Since both functions ${\epsilon }_1(x,y)$ and ${\epsilon }_2(x,y)$ are equal to 0, it is clear that their limit as $(x,y)\to (0,0)$ exists and is equal to 0. So the limits are: $$\underset{(x,y)\to (0,0)}{lim}{\epsilon }_1(x,y)=0$$ $$\underset{(x,y)\to (0,0)}{lim}{\epsilon }_2(x,y)=0$$ Since both limits exist, we have proved that the function $f(x,y)=x+y$ is differentiable at $(0,0)$ with functions ${\epsilon }_1(x,y)$ and ${\epsilon }_2(x,y)$ having the required properties.

Key concepts

Partial Derivatives

When studying functions in multivariable calculus, partial derivatives are essential for understanding how functions change in different directions.

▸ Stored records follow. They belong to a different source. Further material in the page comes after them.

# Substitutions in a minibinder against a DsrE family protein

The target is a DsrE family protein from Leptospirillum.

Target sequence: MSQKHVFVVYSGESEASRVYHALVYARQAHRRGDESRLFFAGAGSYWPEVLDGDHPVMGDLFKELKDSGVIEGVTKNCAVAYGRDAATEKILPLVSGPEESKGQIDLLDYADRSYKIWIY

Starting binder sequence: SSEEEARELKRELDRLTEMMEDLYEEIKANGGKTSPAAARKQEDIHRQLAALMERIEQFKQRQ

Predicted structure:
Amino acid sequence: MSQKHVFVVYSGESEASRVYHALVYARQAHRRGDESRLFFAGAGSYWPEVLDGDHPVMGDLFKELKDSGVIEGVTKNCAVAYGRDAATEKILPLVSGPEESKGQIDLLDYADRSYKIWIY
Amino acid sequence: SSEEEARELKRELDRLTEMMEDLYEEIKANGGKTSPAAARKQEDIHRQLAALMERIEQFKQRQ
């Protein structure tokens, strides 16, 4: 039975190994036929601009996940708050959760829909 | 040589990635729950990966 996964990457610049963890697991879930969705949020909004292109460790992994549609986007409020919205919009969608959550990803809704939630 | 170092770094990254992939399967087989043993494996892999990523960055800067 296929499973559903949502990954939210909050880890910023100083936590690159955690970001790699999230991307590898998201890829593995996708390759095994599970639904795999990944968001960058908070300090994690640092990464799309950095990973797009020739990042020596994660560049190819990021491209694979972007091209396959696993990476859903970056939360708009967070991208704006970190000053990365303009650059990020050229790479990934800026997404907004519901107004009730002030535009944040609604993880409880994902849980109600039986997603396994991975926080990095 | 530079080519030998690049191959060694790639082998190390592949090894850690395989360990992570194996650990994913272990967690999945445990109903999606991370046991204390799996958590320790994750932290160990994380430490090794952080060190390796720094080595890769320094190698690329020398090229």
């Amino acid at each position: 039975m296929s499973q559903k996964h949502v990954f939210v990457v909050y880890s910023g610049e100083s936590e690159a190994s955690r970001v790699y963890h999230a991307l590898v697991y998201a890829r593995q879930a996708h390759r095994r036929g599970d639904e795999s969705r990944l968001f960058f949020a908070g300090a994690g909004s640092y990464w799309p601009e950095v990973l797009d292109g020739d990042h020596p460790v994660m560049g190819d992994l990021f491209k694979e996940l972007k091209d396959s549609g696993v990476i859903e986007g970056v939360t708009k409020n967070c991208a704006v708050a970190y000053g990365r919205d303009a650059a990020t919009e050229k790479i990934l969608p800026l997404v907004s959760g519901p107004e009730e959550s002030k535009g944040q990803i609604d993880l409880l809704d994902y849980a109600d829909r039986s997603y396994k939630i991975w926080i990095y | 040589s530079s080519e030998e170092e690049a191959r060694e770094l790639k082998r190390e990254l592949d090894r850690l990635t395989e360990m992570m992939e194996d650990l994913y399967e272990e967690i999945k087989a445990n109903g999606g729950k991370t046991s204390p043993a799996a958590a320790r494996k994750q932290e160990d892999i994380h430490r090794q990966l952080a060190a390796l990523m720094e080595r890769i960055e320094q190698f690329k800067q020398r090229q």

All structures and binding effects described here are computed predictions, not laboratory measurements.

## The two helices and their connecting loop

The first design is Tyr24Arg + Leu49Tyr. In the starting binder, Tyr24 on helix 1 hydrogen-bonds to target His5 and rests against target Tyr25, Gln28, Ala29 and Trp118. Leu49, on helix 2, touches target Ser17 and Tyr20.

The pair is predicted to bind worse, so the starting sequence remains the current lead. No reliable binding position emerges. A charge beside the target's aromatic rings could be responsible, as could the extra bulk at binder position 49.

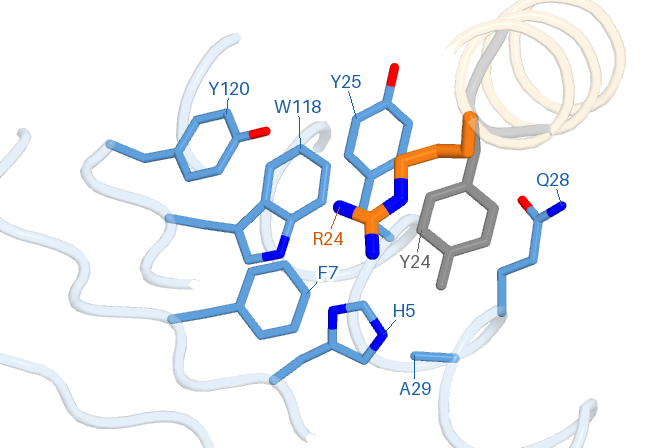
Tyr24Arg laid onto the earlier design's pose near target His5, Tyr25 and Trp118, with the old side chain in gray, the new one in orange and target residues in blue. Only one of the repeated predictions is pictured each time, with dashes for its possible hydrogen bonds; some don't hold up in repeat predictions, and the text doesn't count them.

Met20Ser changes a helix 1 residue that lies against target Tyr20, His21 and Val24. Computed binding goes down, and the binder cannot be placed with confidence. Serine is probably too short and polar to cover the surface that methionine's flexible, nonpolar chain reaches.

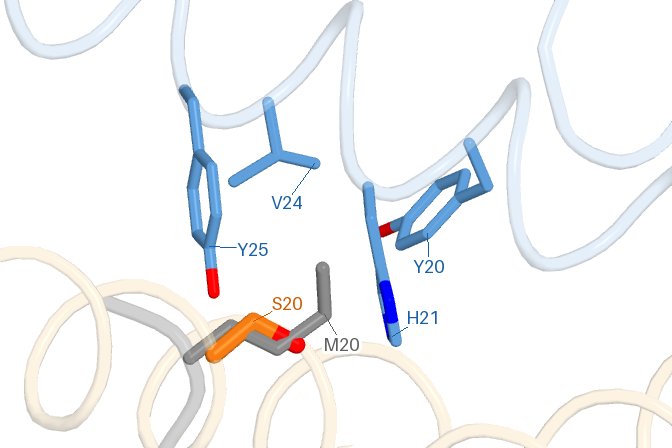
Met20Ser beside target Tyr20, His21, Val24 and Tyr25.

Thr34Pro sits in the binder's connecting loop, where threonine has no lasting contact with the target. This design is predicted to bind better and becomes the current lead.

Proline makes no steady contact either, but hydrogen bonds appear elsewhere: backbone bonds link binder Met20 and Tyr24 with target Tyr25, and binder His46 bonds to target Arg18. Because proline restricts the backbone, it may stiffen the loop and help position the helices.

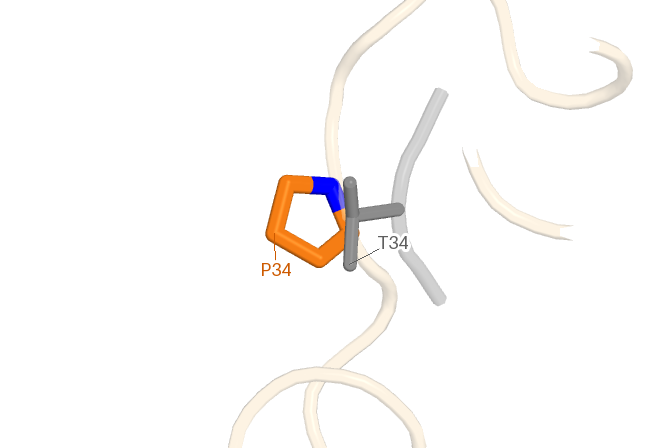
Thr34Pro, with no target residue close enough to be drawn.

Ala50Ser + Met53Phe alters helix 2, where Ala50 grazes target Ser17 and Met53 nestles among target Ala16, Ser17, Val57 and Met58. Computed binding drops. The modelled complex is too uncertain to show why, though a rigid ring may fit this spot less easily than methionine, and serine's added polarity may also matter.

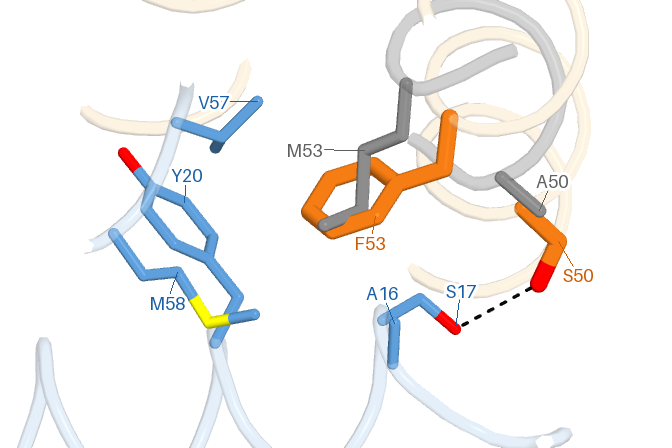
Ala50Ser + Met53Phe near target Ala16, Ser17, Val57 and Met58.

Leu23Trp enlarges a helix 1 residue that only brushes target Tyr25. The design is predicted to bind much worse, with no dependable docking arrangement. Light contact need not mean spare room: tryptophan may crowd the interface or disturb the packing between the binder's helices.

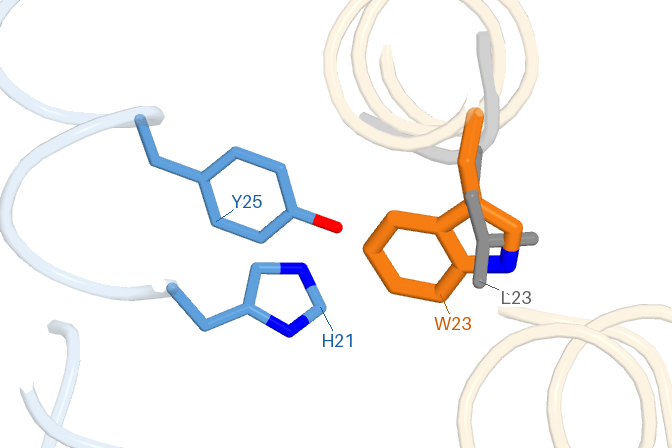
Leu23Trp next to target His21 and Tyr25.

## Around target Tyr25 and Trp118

The partial derivative of a function of several variables is its derivative with respect to one of those variables, with all other variables held constant.

For instance, in the function f(x, y) = x + y, the partial derivative with respect to x can be found by treating y as a constant and differentiating with respect to x. The resulting value tells us how the function f changes as x alone changes, which for our simple function is always a constant rate of 1. This concept becomes more interesting and complex with more intricate functions.

Understanding partial derivatives helps students analyze functions in various dimensions and grasps the fundamental notions of rate of change and slope in multivariable functions.

Multivariable Calculus

In multivariable calculus, functions involve more than one variable and can describe more complex phenomena than single-variable functions. The concept of differentiability in multivariable calculus extends the idea of a tangent line to higher dimensions, describing a plane or hyperplane which 'touches' the surface at a point.

The function's differentiability at a point, like (0,0) in our exercise with f(x, y) = x + y, indicates that the function behaves similarly to a plane at that point, which implies smoothness and the possibility to do linear approximations. In practical terms, this concept is widely applied in maximizing profits in business, aerospace engineering, and even in machine learning algorithms.

Limit of a Function

The concept of the limit of a function is foundational in calculus. For single-variable functions, the limit describes the behavior of the function as the variable approaches a certain value. In multivariable calculus, the limit takes on new complexity, dealing with how the function behaves as multiple variables approach a particular point.

In our given function f(x, y), analyzing the limit involves examining the values of f(x, y) as (x, y) gets arbitrarily close to (0,0). The fact that the limit of the functions ${\epsilon }_1(x,y)$ and ${\epsilon }_2(x,y)$ is zero as $x,y$ approaches $0,0$ establishes the differentiability at that point. Thus, understanding limits is crucial for studying continuous behavior and the existence of derivatives in higher dimensions.